Power plant expansion
The Soda Lake Geothermal plant is a dual geothermal electric-generating facility situated eight miles north-west of Fallon, Nevada, US. Nevada is the second-ranking US state in terms of geothermal resources. Soda Lake I was launched in 1987 and the second part of the facility, Soda Lake II, has been in operation since 1991.
The existing combined nameplate capacity of Soda Lake I and Soda Lake II is almost 23MW. Together, they generate an average output of 15MW, which was achieved for the first time in 2010.
Originally owned and operated by Magma Energy (now Alterra Power), the Soda Lake Geothermal Plant was refurbished in September and October 2009 to contribute an additional 1MW of power to the net output. Magma Energy merged with Plutonic Power and changed its name to Alterra Power in 2011.
Alterra Power sold the Soda Lake geothermal facility to an affiliate of Cyrq Energy in January 2015.
An expansion programme to meet the plant’s design capacity is currently under way. As part of the phase one expansion, two new production wells were drilled and the surface piping and equipment were upgraded to generate 15MW of net power.
A flow test of the first production well, 45A-33, was successfully completed on 6 January 2010. The well, drilled in June 2009, demonstrated a continuous flow of 1,200gpm at 385°F. The well has a capacity to generate 3MW of net power. Phase one was completed in 2010, resulting in a net additional capacity of 4MW.
Phase one required a total investment of $21m, 30% of which is reimbursed by the US Treasury Grant. Phase two of the expansion programme commenced in June 2010 to increase the designed capacity of the plant to 37MW.
The Soda Lake facility is spread over an area of 2,071ha. Four production wells and four injections wells supply geothermal fluid to the plant. Both Soda Lake I and Soda Lake II are binary cycle power plants with an installed design capacity of 5.1MW and 18MW, respectively.
Binary cycle technology enables the plants to use cooler reservoirs that stop excess gas release. It allows the usage of a higher number of reservoirs, resulting in greater efficiency and lower cost.
A water-cooled condensing system is installed in Soda Lake I, and Soda Lake II is equipped with an air-cooled condensing system. To carry the generated power, a 60kV line is provided from the entrance of the plant.
The plant is supplied with hot fluid from geothermal reservoirs. Heat is transferred via a heat exchanger to a separate pipe that carries fluids of lower boiling temperature. The fluids, which consist of isobutene or isopentane, are vaporised to generate power for the turbines. The pressure of the expanding vapour drives the turbines, which then powers the generators. Following this process, the geothermal fluid is cooled and returned to the reservoirs.
The power generated from the Soda Lake plant is carried to an electrical substation, which redistributes it to the local electrical grid. Transmission lines, including 120kV, 230kV and 345kV, run in close proximity to the Soda lake operation. The area is also served by a regional railroad line that goes southwards.
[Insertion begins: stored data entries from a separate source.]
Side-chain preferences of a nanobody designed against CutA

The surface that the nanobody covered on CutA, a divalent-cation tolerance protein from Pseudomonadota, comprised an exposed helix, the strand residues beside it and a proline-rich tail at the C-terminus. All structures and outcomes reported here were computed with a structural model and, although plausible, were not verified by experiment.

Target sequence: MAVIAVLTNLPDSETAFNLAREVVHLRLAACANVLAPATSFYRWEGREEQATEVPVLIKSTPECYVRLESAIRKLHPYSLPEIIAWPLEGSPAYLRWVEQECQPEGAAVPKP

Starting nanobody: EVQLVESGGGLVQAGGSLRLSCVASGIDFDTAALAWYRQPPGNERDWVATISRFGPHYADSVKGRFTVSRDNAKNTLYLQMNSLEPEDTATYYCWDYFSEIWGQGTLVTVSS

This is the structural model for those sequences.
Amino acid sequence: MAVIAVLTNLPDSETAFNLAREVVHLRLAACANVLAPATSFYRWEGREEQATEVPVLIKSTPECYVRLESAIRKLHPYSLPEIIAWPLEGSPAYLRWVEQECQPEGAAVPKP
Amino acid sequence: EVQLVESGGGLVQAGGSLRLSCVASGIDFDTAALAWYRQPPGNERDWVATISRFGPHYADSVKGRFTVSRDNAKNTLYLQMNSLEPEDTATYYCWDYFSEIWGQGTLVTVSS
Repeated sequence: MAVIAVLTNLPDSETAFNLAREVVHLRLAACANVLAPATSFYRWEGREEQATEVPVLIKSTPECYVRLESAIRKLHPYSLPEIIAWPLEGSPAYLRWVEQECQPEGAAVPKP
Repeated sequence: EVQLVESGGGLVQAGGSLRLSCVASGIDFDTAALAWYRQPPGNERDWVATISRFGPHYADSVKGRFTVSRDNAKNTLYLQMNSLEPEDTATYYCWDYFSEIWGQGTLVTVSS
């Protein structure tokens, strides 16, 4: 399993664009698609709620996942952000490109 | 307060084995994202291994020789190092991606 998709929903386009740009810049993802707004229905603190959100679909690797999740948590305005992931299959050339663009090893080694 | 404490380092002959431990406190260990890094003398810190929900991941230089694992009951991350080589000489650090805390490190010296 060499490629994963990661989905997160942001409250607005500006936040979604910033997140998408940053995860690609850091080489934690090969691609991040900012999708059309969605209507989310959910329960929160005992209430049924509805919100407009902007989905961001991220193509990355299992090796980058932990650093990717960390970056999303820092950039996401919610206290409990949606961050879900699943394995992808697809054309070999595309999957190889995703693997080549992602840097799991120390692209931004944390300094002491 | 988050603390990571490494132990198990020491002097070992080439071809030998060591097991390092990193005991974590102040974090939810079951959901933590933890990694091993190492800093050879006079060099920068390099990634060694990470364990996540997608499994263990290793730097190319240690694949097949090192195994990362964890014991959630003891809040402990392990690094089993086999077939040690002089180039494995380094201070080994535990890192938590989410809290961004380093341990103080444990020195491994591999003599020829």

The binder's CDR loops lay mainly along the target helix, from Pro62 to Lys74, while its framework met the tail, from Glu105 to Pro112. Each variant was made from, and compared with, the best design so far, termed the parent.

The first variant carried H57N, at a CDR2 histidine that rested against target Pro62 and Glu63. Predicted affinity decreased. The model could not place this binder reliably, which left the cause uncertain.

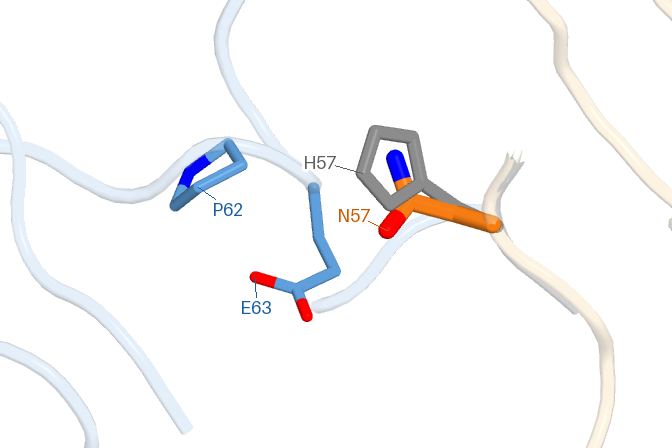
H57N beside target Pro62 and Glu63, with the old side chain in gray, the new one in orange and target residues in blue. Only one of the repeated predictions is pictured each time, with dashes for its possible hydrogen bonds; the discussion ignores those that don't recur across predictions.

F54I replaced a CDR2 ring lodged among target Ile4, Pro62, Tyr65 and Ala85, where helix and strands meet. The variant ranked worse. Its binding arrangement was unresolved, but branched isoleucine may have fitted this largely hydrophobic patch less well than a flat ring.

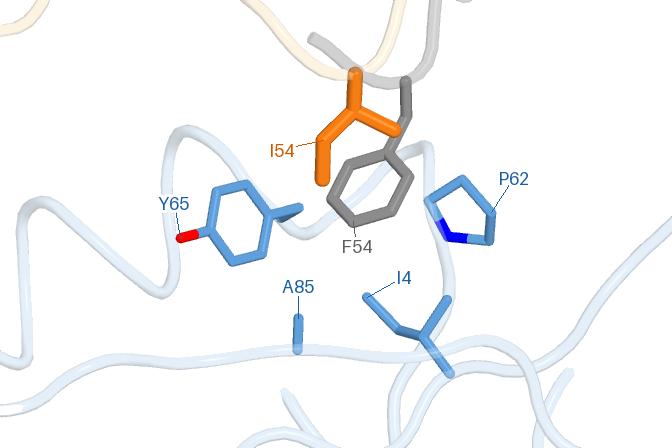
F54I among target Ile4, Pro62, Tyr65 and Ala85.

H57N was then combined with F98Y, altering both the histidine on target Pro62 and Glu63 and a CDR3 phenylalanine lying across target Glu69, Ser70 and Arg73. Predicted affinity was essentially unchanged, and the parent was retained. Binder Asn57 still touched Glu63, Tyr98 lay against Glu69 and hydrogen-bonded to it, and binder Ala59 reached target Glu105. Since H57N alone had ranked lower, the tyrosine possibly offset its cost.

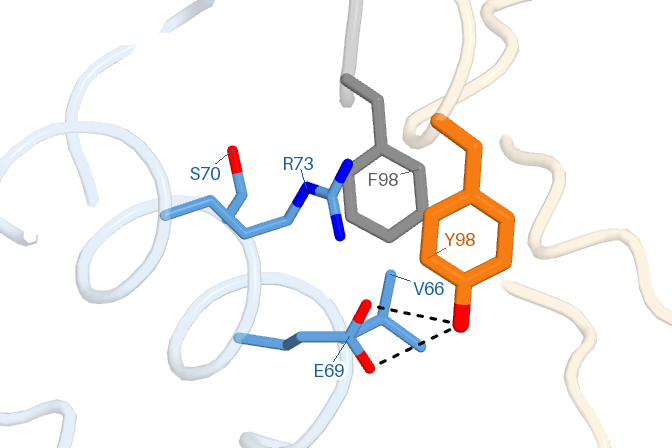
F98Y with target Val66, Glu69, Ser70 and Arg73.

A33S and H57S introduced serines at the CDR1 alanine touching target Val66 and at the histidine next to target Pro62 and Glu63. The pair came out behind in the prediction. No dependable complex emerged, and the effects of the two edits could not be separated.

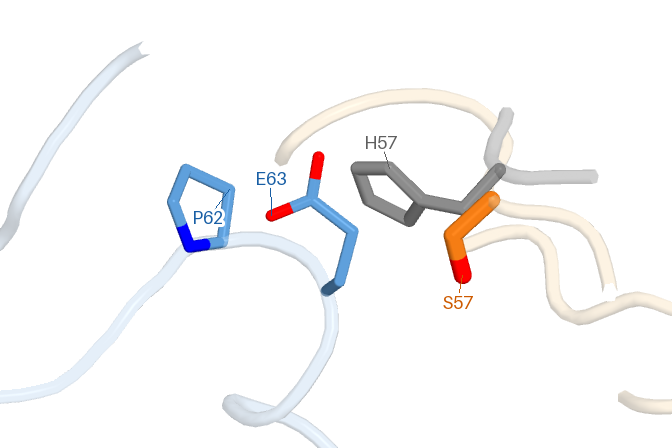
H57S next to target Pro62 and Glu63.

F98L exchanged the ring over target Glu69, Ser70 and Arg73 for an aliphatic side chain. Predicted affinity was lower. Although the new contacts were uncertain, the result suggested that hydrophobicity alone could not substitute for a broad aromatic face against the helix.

All the generated power is purchased by NV Energy, a Sierra Pacific Resources subsidiary, located in Reno, Nevada. The company was acquired by Magma Energy Corporation in October 2008.
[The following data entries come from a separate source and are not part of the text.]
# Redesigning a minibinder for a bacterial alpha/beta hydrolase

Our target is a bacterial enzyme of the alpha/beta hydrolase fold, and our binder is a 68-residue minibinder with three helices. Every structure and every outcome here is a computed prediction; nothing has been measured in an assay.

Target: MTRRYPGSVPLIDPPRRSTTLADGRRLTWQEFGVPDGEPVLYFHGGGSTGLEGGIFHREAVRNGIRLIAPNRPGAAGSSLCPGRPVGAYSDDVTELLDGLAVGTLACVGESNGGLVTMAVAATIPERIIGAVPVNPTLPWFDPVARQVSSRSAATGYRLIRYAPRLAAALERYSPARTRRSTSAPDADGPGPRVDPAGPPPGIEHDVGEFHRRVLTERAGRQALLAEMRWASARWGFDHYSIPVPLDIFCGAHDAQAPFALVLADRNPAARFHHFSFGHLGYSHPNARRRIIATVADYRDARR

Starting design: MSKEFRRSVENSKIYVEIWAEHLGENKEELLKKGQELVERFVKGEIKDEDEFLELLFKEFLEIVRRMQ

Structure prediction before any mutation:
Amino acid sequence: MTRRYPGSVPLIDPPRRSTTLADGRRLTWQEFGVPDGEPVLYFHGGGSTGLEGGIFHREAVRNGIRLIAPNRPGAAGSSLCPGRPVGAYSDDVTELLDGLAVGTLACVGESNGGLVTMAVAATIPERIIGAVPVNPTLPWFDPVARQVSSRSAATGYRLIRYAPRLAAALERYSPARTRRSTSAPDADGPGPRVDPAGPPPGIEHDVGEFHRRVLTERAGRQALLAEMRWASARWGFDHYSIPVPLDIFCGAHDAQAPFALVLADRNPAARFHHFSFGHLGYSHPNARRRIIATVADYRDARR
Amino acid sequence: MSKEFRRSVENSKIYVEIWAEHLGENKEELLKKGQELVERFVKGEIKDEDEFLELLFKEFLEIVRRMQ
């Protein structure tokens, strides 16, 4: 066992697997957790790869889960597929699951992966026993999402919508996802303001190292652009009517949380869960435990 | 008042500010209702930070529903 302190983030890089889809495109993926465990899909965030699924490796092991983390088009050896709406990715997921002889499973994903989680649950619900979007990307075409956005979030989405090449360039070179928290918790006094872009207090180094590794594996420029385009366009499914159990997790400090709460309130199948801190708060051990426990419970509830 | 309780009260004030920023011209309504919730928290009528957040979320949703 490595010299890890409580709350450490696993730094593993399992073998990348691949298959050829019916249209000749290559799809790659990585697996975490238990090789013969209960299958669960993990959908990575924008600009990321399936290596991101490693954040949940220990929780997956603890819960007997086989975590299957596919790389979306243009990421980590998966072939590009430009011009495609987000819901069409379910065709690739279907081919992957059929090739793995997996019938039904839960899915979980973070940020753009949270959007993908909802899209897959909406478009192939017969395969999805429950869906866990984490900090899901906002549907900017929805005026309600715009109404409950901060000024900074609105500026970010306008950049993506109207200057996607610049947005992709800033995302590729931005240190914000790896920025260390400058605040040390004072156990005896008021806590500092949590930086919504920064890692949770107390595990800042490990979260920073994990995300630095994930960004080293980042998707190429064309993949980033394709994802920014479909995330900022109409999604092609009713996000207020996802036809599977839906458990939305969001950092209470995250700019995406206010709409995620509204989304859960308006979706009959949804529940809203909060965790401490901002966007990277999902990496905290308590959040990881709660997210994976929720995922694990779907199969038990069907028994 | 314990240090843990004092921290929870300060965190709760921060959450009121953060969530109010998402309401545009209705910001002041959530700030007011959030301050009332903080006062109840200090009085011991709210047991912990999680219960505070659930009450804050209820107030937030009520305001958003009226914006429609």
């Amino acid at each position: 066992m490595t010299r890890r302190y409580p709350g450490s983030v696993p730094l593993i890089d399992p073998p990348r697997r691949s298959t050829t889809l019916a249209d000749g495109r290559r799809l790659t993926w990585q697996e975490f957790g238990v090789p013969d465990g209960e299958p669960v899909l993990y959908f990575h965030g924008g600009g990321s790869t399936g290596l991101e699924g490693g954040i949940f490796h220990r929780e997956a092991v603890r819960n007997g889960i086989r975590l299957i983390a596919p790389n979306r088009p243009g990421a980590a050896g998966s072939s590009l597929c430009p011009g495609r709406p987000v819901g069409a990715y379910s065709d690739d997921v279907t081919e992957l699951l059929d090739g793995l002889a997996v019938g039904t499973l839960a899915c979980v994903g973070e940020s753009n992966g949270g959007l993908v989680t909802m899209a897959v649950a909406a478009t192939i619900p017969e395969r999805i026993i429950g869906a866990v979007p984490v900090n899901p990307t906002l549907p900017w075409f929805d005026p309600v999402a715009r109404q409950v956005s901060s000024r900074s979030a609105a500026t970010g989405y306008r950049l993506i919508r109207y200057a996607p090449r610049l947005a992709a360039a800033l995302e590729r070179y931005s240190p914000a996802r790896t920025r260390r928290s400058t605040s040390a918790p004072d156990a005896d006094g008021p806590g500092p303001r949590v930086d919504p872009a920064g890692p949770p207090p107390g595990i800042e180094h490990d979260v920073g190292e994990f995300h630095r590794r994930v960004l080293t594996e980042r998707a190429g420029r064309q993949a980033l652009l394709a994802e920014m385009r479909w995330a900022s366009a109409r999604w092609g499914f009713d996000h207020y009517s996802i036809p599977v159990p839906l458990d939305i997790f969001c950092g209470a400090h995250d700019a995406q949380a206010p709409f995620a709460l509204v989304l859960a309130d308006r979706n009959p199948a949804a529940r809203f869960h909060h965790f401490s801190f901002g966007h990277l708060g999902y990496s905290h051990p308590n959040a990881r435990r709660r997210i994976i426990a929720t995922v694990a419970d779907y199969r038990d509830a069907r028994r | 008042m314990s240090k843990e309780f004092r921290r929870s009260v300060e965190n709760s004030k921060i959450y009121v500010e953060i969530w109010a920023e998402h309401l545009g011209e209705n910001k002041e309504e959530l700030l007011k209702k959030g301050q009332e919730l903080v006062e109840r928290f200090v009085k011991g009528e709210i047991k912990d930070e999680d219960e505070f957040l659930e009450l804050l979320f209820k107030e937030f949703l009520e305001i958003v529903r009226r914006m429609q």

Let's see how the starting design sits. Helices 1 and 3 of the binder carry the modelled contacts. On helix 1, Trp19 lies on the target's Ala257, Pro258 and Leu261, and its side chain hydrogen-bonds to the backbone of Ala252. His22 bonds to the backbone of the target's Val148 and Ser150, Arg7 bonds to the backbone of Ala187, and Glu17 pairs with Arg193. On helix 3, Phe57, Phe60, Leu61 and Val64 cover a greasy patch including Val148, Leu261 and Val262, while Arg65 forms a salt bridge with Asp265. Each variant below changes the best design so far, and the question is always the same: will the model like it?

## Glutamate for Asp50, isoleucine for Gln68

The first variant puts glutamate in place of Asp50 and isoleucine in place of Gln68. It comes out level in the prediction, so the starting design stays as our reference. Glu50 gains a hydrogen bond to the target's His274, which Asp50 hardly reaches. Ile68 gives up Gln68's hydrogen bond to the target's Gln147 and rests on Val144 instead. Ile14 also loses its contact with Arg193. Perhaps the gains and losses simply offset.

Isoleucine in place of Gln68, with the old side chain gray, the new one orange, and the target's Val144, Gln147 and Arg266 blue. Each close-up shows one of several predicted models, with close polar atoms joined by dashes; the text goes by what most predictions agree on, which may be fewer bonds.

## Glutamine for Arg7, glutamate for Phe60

Nevada is the fastest-growing state in the US in relation to electricity consumption. In 2014, the state consumed 35,075 million kilowatts of electricity. It currently ranks 38 in the US for electricity consumption.
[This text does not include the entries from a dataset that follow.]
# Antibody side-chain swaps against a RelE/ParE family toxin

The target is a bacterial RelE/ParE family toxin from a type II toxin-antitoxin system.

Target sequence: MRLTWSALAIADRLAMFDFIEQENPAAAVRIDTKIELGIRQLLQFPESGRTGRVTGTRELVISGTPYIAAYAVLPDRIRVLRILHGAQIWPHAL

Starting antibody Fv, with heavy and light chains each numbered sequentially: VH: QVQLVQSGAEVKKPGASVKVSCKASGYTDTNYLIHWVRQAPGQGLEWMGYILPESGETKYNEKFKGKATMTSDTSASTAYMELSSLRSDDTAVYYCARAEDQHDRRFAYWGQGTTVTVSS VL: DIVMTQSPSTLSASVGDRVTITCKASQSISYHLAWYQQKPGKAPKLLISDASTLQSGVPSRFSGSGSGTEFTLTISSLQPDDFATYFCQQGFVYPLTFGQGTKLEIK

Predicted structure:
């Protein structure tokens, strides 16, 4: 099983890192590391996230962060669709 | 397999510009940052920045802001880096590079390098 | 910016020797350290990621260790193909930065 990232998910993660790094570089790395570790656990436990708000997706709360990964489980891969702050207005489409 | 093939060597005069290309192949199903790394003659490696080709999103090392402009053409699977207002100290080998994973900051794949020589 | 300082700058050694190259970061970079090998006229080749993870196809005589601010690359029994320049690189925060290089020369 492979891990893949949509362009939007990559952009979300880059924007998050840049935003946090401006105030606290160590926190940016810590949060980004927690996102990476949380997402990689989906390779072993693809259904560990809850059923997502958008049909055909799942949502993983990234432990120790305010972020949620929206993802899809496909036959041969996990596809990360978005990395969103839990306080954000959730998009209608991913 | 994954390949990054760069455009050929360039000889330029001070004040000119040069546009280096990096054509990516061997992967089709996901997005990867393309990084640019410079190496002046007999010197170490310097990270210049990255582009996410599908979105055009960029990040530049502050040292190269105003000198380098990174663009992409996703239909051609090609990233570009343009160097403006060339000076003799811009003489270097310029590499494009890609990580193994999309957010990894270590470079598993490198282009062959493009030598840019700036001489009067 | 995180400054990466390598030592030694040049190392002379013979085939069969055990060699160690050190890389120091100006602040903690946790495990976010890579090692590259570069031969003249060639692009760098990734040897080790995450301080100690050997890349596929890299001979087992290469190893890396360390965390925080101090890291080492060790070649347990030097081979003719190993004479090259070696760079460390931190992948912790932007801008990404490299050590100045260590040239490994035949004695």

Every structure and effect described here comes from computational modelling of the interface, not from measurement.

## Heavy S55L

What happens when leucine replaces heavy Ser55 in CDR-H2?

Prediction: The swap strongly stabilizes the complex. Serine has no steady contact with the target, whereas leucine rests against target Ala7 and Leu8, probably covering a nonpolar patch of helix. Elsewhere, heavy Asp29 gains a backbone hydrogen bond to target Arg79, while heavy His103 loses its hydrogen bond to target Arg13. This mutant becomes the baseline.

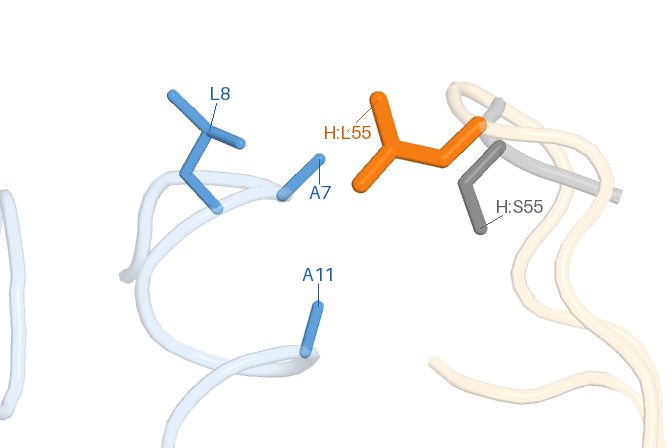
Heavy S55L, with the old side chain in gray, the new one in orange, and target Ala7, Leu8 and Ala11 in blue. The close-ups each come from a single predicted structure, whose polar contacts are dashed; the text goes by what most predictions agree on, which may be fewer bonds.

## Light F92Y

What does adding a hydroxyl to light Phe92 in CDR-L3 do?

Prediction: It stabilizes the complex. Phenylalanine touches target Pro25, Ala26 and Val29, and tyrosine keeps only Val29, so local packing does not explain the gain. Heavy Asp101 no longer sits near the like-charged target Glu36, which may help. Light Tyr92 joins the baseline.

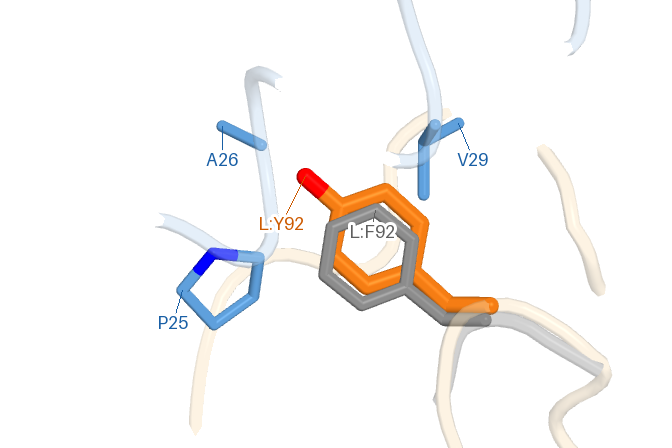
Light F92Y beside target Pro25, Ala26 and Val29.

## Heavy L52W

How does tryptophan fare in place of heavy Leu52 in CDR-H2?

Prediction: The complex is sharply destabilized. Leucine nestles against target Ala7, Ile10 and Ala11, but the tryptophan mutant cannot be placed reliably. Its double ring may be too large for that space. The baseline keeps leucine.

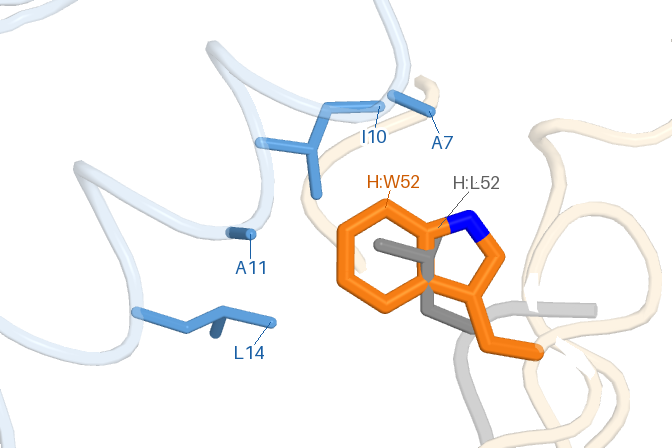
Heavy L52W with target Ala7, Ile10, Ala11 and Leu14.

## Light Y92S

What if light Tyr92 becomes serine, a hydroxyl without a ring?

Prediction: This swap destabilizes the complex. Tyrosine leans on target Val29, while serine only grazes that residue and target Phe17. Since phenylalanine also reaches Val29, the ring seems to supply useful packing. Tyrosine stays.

The power market in Nevada is traditional and regulated. Many high-voltage transmission lines run across the stage to bring power to California. The state derives approximately 7% of electricity from geothermal power plants.
As of 2015, Nevada has 24 geothermal plants that together generate approximately 673MW of power.
A legislation passed by Nevada’s state government mandated that all power manufacturers would increase their output of renewable energy from 8% to 20% by 2015.
Nevada ranks second in the US in terms of geothermal potential. Less than 5% of Nevada’s geothermal resources are consumed by the Churchill County, which uses no more than 10% of the geothermal power generated.